> _Activity_
A faithful copy is needed of the lines below from the one with "In round 3, I18L" up to and including the one with "L19K and I18L, overlaid"; set it down with no pictures and no other lines.

[Collection entries]
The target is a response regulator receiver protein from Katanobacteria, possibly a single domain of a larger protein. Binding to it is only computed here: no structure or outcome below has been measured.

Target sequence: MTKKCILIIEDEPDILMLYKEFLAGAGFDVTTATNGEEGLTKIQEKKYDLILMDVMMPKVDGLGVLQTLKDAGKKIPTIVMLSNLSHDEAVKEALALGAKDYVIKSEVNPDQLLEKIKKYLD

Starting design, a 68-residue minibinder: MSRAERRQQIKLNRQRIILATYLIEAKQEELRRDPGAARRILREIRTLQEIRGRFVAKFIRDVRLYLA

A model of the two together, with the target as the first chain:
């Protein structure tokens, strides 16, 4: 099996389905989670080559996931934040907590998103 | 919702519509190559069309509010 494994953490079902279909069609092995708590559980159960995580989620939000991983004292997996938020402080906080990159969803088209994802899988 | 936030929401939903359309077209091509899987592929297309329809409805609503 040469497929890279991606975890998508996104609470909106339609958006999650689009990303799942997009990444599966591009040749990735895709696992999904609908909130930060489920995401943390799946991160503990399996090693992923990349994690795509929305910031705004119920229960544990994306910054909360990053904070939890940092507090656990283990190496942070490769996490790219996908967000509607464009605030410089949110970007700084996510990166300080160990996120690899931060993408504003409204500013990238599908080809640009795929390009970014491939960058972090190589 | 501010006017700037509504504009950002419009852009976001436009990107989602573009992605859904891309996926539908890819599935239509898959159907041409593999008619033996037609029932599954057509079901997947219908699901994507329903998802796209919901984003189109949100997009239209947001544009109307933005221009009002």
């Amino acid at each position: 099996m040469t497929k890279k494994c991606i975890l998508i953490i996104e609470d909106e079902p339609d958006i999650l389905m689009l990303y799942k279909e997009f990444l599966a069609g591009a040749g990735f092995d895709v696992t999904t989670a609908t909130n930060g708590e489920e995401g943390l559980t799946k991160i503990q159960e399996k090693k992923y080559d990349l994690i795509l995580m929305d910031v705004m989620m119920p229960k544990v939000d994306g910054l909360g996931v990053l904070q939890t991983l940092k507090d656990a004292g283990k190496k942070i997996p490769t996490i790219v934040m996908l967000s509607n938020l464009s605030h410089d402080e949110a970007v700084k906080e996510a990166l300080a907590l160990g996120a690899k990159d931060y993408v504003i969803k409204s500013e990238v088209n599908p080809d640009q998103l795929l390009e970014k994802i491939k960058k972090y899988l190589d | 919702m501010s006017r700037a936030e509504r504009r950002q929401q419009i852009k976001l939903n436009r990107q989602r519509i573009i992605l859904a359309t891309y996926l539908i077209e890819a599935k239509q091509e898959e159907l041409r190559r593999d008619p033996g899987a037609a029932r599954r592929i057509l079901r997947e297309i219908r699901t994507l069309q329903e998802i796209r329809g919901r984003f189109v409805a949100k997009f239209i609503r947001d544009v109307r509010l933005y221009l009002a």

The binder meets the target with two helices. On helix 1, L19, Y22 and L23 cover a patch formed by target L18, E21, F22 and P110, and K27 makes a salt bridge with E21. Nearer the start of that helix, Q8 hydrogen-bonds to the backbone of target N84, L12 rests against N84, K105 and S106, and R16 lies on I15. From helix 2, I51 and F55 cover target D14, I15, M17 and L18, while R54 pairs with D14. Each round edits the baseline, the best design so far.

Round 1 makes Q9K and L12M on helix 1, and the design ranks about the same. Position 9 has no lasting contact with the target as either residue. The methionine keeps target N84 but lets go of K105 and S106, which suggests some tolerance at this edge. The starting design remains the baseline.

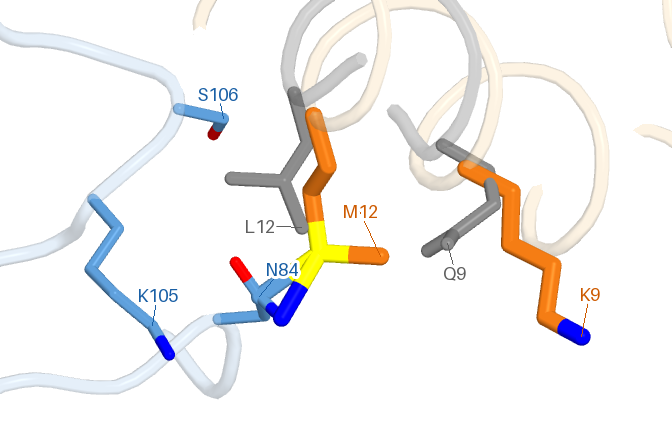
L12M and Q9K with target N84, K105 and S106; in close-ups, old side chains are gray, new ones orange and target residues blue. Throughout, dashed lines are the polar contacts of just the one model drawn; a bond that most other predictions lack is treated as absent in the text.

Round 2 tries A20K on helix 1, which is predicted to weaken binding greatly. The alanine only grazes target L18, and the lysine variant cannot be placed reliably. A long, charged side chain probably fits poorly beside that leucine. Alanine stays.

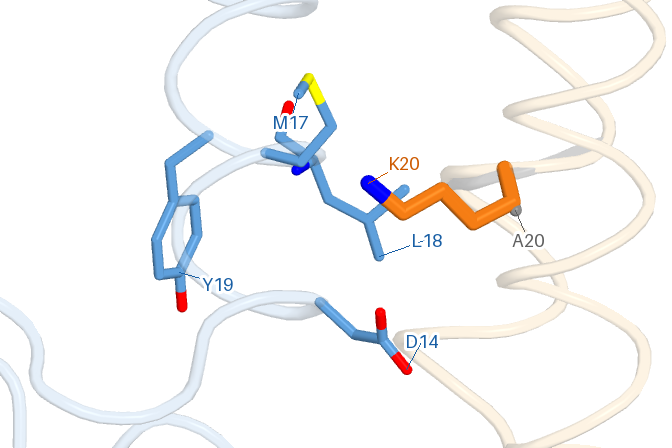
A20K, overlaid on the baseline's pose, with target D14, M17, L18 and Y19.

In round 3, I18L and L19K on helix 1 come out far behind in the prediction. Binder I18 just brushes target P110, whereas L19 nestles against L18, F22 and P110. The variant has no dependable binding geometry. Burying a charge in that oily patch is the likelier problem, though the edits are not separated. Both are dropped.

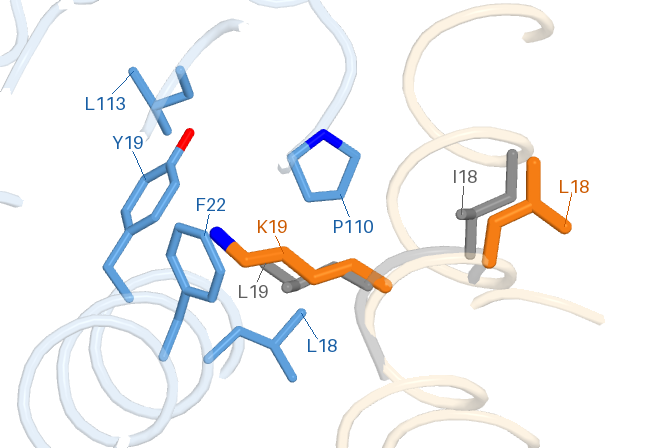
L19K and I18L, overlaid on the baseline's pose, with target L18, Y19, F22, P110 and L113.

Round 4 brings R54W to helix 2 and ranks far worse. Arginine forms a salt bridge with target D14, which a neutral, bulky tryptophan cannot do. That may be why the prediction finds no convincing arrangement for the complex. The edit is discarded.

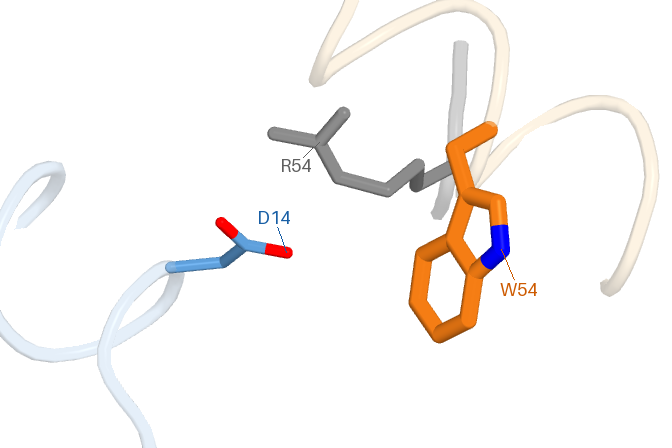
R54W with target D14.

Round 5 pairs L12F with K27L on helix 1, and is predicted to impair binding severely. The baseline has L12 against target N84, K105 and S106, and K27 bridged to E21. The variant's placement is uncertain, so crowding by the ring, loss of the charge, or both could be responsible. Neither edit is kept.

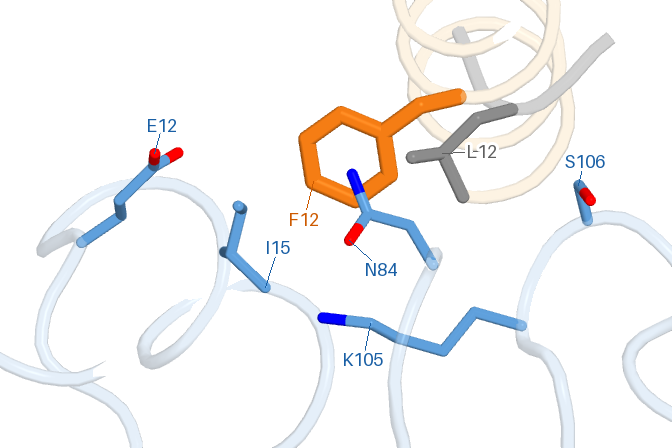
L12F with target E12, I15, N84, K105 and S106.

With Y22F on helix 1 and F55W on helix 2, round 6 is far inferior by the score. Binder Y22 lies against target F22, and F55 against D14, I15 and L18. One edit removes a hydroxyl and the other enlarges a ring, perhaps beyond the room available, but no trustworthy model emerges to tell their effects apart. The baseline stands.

> _Task response_
In round 3, I18L and L19K on helix 1 come out far behind in the prediction. Binder I18 just brushes target P110, whereas L19 nestles against L18, F22 and P110. The variant has no dependable binding geometry. Burying a charge in that oily patch is the likelier problem, though the edits are not separated. Both are dropped.

L19K and I18L, overlaid on the baseline's pose, with target L18, Y19, F22, P110 and L113.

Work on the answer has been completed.